Наконец мы попадаем в желанную тень: у другого края грунтовки стоит чей-то белый домик с высокой ветлой рядом. Взревев мотором, я быстро-быстро выскакиваю с поля на дорогу перед каким-то грузовиком и стараюсь не думать, что он обо мне сейчас сказал. Прямо через одну машину — переезд, и, на мое счастье, шлагбаум как раз открывается. Пока мы перебираемся через высокие, проложенные досками, рельсы, нас обгоняет очередной гордый джип, и я смотрю на его бритого очкастого водителя уже без злости, а как на товарища по проигранной битве, и понимающе киваю. Водитель в ответ еще сильнее выдвигает челюсть, гордо отворачивается и, резко газанув, чуть не врезается в огромную сенокосилку…

Глава 19

Дальше движение становится уже не таким плотным, но постоянные грузовики и узкая дорога никуда не деваются, а воздух делается все жарче и гуще и перестает нас охлаждать, даже несмотря на открытые окна. Мы проезжаем еще несколько деревень, а по-местному, станиц. Название одной из них, «Старонижестеблиевская», сражает нас наповал. Илья после этого еще километров 10 выдумывает имена для других гипотетических станиц:

— Новосреднедряхлостаренская! Доскакирпичпенобетонская! Долгонуднопроезжаевская!

— Вот это название здесь ко всему подходит, — соглашаюсь я. — Опять затор…

Чтобы не скучать, мы продолжаем болтать с Ильей. Выпалив несколько обычных глупостей про компьютерные игры, родителей-агрономов и своего дядю, попытавшись рассказать «историю» и не найдя у меня одобрения, он наконец предлагает:

— Варь, а давай про машины говорить!

— А что ты хочешь узнать?

— Я хочу-у-у… Знаешь что, расскажи мне про карбюратор! Папин друг, когда машину чинит, всегда на него так ругается, даже интересно.

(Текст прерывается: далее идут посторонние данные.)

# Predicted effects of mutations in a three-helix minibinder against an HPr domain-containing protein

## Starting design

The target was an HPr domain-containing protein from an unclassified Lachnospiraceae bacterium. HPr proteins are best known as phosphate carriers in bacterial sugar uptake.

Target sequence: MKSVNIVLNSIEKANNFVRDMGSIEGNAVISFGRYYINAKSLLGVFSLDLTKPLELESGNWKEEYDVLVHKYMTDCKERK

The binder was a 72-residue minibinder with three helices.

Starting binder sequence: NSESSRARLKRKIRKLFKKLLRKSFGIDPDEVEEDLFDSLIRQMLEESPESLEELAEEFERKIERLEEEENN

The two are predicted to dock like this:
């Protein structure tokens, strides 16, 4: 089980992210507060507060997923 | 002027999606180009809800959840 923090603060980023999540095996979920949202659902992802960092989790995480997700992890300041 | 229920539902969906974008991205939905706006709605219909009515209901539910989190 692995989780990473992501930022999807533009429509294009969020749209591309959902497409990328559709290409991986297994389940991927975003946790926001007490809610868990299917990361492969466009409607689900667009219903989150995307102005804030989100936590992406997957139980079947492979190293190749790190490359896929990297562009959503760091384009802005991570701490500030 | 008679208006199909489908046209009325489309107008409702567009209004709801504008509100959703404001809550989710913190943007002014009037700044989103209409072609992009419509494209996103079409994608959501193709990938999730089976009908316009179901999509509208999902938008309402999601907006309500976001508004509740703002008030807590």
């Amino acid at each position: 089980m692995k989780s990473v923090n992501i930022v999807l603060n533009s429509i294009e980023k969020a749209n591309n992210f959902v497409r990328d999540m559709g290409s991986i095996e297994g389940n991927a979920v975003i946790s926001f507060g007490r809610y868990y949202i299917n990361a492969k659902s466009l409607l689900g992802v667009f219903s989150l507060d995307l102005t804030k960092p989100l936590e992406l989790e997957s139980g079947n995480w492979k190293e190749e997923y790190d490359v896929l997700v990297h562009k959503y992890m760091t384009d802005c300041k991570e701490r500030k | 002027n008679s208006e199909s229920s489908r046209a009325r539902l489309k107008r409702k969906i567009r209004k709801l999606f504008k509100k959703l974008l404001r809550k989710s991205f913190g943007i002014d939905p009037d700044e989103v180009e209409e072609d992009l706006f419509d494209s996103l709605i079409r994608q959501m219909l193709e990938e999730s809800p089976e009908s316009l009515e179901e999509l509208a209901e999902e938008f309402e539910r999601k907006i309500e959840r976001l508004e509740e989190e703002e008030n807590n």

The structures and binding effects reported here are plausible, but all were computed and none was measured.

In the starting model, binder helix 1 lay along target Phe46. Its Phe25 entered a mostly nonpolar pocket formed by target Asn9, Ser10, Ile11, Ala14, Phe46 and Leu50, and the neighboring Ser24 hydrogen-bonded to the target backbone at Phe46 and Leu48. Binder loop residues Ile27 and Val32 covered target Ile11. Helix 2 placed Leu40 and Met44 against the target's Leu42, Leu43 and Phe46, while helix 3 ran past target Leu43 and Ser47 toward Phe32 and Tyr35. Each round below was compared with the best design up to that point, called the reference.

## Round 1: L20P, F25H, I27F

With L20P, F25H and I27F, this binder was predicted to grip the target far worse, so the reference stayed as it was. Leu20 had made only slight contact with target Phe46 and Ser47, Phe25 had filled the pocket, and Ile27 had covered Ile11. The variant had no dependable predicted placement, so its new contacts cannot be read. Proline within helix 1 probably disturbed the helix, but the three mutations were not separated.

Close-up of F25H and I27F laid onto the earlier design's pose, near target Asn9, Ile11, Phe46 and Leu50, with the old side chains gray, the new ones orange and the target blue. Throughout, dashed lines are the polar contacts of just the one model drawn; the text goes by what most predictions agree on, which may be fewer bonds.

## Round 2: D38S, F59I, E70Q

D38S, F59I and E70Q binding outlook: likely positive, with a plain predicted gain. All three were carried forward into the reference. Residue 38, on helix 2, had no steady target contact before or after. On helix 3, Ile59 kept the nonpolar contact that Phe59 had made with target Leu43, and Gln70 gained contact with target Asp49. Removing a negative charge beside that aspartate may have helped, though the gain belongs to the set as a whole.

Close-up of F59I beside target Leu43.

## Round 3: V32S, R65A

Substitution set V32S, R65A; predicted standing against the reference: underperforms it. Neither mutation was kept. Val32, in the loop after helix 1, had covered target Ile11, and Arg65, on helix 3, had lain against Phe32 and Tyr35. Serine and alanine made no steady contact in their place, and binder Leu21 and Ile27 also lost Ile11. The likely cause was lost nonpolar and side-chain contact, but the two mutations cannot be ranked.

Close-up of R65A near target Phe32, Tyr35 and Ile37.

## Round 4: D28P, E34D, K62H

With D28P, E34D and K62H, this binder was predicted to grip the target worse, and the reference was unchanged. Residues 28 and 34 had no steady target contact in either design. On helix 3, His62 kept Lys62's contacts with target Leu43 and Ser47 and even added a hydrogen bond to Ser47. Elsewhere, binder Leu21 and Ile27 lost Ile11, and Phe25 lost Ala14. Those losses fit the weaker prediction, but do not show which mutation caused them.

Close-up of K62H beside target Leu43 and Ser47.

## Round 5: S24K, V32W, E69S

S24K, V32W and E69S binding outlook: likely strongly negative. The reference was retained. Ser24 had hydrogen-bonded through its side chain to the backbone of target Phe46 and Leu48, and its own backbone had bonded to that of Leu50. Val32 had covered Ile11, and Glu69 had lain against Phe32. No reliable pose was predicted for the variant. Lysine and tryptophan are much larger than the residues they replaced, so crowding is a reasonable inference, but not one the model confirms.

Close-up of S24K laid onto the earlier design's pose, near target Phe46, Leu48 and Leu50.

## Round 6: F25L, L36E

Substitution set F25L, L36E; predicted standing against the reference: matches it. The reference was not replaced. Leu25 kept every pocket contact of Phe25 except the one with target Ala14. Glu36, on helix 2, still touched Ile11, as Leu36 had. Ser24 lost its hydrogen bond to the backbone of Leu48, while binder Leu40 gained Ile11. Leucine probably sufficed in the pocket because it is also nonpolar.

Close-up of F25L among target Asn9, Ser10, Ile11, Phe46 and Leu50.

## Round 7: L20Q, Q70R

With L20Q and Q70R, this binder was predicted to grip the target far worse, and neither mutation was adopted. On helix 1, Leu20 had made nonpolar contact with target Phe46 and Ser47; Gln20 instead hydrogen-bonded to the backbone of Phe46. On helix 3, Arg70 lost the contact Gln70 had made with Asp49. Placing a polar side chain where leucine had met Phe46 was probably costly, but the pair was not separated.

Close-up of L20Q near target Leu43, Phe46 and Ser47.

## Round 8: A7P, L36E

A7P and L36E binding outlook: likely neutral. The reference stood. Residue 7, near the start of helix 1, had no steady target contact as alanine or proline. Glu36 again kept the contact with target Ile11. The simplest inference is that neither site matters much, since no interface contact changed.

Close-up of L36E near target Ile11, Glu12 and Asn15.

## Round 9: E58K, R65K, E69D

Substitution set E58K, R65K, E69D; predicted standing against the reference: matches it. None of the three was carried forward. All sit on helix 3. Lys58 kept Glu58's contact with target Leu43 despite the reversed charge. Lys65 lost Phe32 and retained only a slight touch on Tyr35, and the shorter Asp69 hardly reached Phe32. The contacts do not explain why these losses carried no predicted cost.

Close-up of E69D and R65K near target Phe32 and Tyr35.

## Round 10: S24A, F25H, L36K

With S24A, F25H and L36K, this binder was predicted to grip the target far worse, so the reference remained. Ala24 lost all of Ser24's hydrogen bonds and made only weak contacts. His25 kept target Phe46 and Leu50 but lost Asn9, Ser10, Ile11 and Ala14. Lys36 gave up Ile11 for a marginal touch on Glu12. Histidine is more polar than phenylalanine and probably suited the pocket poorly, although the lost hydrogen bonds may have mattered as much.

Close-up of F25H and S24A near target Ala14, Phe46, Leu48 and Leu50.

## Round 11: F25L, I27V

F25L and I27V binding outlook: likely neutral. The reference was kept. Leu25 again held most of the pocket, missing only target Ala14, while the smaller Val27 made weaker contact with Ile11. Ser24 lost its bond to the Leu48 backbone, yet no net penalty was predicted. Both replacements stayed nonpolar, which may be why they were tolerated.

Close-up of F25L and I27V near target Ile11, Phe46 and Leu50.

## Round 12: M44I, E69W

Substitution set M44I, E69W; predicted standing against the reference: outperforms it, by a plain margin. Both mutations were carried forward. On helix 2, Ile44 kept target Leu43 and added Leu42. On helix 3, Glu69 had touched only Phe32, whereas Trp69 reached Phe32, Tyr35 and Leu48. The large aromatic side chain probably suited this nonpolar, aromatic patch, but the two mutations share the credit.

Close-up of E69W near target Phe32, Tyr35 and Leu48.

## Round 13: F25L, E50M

— В Ласточке не карбюратор, а инжектор.

— А это что?

— И карбюратор, и инжектор подают смесь бензина и воздуха, которая нужна двигателю для работы, — объясняю я. — Только карбюратор производит ее всегда одинаковое количество, из-за этого выхлоп у машины грязнее, а разгоняется она хуже. А инжектор — он от слова инъекция происходит — электроникой рассчитывает и впрыскивает сразу нужное количество топлива в цилиндры двигателя.

— Понятно… А цилиндры — это что: шарики?

— Нет. Это… столбики, — с трудом вспоминаю я. — Ну вот: наконец-то станица кончилась, посвободнее поедем…

Дорога из чуть потрескавшегося, но ровного асфальта снова идет среди полей, на которых виднеются то вечные подсолнухи, то просто голубоватая подсохшая трава. Иногда мы переезжаем речки со странной, непрозрачной, светло-зеленой водой. У речек этих почему-то нет высоких берегов, они текут вровень с полями, и мосты приподнимаются над ними также совсем невысоко. Привычных лесополос вдоль дороги почти нет: только иногда встречается посадка тополей-свечек, в куцей тени которых располагаются продавцы арбузов, дынь, крупных красных помидоров и невзрачных синих слив…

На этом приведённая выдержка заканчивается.